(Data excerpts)
-- -- --
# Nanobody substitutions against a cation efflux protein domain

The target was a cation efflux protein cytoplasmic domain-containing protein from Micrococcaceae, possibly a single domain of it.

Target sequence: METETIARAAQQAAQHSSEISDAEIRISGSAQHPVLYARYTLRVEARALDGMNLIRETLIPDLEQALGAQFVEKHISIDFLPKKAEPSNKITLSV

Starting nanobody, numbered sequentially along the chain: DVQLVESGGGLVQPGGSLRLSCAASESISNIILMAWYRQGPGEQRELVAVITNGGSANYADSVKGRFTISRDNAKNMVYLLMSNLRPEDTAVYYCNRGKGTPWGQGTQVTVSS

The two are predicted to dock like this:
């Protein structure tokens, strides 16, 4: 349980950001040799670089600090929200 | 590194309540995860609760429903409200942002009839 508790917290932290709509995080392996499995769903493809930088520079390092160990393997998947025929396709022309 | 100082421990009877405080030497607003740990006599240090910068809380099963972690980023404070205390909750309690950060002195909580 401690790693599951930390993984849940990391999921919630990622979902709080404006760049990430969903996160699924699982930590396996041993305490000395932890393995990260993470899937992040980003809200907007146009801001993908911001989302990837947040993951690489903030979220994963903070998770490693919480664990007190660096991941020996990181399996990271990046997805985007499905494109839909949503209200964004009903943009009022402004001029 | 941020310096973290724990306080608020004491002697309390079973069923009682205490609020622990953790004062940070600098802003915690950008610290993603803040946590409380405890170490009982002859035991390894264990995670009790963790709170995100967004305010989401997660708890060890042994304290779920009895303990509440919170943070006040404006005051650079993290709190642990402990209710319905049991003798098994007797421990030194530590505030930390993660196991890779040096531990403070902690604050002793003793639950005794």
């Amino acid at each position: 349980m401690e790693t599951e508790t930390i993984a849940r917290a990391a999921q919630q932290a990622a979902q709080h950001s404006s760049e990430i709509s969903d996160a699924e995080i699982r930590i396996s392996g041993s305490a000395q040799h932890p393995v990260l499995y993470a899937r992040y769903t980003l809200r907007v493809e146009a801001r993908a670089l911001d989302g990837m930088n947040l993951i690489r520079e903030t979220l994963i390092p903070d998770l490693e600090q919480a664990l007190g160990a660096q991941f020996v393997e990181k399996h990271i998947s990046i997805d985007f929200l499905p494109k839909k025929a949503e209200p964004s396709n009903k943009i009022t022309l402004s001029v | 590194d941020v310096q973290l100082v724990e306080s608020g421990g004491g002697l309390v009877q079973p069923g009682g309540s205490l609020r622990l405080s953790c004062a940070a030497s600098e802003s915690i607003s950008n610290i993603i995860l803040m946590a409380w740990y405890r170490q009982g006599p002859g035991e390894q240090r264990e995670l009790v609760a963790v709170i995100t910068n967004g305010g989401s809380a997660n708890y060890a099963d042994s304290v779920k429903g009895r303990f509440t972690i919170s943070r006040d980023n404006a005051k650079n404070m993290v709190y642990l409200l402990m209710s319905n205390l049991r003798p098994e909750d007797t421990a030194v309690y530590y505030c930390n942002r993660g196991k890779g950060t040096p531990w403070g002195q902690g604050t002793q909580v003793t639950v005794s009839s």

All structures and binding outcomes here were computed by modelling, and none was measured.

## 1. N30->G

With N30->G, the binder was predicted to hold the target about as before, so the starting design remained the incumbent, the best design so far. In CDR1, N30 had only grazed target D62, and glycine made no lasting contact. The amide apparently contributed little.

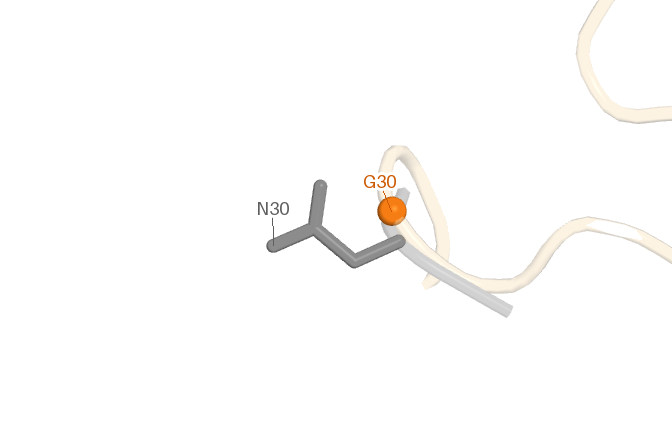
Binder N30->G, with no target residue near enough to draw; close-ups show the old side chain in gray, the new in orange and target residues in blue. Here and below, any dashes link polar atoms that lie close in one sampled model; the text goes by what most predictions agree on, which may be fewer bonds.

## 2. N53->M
-- -- --
**Task brief:** Keeping every character as it is, restate the lines above that run from the line with "All structures and" through the line with "With N30->G, the", both included, and nothing else.

**Problem solution:**
All structures and binding outcomes here were computed by modelling, and none was measured.

## 1. N30->G

With N30->G, the binder was predicted to hold the target about as before, so the starting design remained the incumbent, the best design so far. In CDR1, N30 had only grazed target D62, and glycine made no lasting contact. The amide apparently contributed little.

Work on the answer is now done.